AIM OF THE EXERCISE:
Produce a verbatim copy of the records, and keep the images out of it.
===
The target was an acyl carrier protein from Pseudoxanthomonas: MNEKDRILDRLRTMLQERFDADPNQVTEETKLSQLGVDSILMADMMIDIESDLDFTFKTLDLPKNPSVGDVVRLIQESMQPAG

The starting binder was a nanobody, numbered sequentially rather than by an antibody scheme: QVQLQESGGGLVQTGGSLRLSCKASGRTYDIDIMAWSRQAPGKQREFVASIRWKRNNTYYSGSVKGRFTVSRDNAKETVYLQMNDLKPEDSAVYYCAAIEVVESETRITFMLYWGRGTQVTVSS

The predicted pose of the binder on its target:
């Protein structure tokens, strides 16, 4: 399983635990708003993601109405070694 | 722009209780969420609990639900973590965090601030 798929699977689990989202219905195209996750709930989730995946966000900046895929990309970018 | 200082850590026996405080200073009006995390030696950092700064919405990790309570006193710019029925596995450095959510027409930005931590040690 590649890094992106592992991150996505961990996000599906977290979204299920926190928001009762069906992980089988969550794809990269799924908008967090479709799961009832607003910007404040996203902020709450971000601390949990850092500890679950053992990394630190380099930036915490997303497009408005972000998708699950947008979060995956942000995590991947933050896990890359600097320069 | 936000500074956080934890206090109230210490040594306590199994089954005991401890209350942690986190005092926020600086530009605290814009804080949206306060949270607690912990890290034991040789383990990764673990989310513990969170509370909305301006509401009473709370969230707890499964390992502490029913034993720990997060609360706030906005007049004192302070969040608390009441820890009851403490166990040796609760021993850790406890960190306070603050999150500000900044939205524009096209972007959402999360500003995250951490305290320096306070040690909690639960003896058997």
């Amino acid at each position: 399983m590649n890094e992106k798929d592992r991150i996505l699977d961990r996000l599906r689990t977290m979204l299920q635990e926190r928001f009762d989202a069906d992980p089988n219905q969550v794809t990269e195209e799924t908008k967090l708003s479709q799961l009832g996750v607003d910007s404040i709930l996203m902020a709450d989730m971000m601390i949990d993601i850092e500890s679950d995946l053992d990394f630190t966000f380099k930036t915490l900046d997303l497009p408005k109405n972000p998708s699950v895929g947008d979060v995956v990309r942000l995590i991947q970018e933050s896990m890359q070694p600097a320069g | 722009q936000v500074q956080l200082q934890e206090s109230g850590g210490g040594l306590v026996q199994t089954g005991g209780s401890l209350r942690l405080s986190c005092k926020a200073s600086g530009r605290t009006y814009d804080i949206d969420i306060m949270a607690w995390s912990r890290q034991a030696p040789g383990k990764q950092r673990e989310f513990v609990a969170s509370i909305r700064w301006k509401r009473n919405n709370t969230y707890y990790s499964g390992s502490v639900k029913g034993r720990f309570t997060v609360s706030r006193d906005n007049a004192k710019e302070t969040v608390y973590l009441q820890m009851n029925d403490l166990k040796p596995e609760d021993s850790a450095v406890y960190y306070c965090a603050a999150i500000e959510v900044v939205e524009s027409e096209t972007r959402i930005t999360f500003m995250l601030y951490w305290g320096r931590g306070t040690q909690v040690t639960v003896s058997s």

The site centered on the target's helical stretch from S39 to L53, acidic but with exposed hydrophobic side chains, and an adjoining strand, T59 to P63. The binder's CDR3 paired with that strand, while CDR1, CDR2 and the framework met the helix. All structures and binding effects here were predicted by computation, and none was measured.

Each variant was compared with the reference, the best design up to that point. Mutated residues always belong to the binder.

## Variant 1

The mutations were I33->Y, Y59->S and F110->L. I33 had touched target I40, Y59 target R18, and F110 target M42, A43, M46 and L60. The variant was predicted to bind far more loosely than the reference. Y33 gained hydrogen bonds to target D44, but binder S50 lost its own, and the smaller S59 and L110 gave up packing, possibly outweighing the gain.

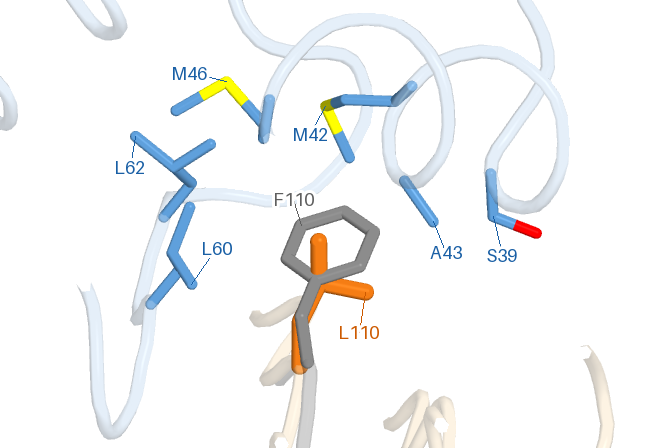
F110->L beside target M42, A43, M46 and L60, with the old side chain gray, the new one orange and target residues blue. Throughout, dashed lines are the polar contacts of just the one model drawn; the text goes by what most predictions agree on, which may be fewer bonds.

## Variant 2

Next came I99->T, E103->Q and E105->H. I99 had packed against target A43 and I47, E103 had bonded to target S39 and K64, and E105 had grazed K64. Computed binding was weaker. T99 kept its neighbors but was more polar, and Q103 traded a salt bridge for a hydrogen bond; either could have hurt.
===
FINAL ANSWER:
The target was an acyl carrier protein from Pseudoxanthomonas: MNEKDRILDRLRTMLQERFDADPNQVTEETKLSQLGVDSILMADMMIDIESDLDFTFKTLDLPKNPSVGDVVRLIQESMQPAG

The starting binder was a nanobody, numbered sequentially rather than by an antibody scheme: QVQLQESGGGLVQTGGSLRLSCKASGRTYDIDIMAWSRQAPGKQREFVASIRWKRNNTYYSGSVKGRFTVSRDNAKETVYLQMNDLKPEDSAVYYCAAIEVVESETRITFMLYWGRGTQVTVSS

The predicted pose of the binder on its target:
């Protein structure tokens, strides 16, 4: 399983635990708003993601109405070694 | 722009209780969420609990639900973590965090601030 798929699977689990989202219905195209996750709930989730995946966000900046895929990309970018 | 200082850590026996405080200073009006995390030696950092700064919405990790309570006193710019029925596995450095959510027409930005931590040690 590649890094992106592992991150996505961990996000599906977290979204299920926190928001009762069906992980089988969550794809990269799924908008967090479709799961009832607003910007404040996203902020709450971000601390949990850092500890679950053992990394630190380099930036915490997303497009408005972000998708699950947008979060995956942000995590991947933050896990890359600097320069 | 936000500074956080934890206090109230210490040594306590199994089954005991401890209350942690986190005092926020600086530009605290814009804080949206306060949270607690912990890290034991040789383990990764673990989310513990969170509370909305301006509401009473709370969230707890499964390992502490029913034993720990997060609360706030906005007049004192302070969040608390009441820890009851403490166990040796609760021993850790406890960190306070603050999150500000900044939205524009096209972007959402999360500003995250951490305290320096306070040690909690639960003896058997």
């Amino acid at each position: 399983m590649n890094e992106k798929d592992r991150i996505l699977d961990r996000l599906r689990t977290m979204l299920q635990e926190r928001f009762d989202a069906d992980p089988n219905q969550v794809t990269e195209e799924t908008k967090l708003s479709q799961l009832g996750v607003d910007s404040i709930l996203m902020a709450d989730m971000m601390i949990d993601i850092e500890s679950d995946l053992d990394f630190t966000f380099k930036t915490l900046d997303l497009p408005k109405n972000p998708s699950v895929g947008d979060v995956v990309r942000l995590i991947q970018e933050s896990m890359q070694p600097a320069g | 722009q936000v500074q956080l200082q934890e206090s109230g850590g210490g040594l306590v026996q199994t089954g005991g209780s401890l209350r942690l405080s986190c005092k926020a200073s600086g530009r605290t009006y814009d804080i949206d969420i306060m949270a607690w995390s912990r890290q034991a030696p040789g383990k990764q950092r673990e989310f513990v609990a969170s509370i909305r700064w301006k509401r009473n919405n709370t969230y707890y990790s499964g390992s502490v639900k029913g034993r720990f309570t997060v609360s706030r006193d906005n007049a004192k710019e302070t969040v608390y973590l009441q820890m009851n029925d403490l166990k040796p596995e609760d021993s850790a450095v406890y960190y306070c965090a603050a999150i500000e959510v900044v939205e524009s027409e096209t972007r959402i930005t999360f500003m995250l601030y951490w305290g320096r931590g306070t040690q909690v040690t639960v003896s058997s």

The site centered on the target's helical stretch from S39 to L53, acidic but with exposed hydrophobic side chains, and an adjoining strand, T59 to P63. The binder's CDR3 paired with that strand, while CDR1, CDR2 and the framework met the helix. All structures and binding effects here were predicted by computation, and none was measured.

Each variant was compared with the reference, the best design up to that point. Mutated residues always belong to the binder.

## Variant 1

The mutations were I33->Y, Y59->S and F110->L. I33 had touched target I40, Y59 target R18, and F110 target M42, A43, M46 and L60. The variant was predicted to bind far more loosely than the reference. Y33 gained hydrogen bonds to target D44, but binder S50 lost its own, and the smaller S59 and L110 gave up packing, possibly outweighing the gain.

F110->L beside target M42, A43, M46 and L60, with the old side chain gray, the new one orange and target residues blue. Throughout, dashed lines are the polar contacts of just the one model drawn; the text goes by what most predictions agree on, which may be fewer bonds.

## Variant 2

Next came I99->T, E103->Q and E105->H. I99 had packed against target A43 and I47, E103 had bonded to target S39 and K64, and E105 had grazed K64. Computed binding was weaker. T99 kept its neighbors but was more polar, and Q103 traded a salt bridge for a hydrogen bond; either could have hurt.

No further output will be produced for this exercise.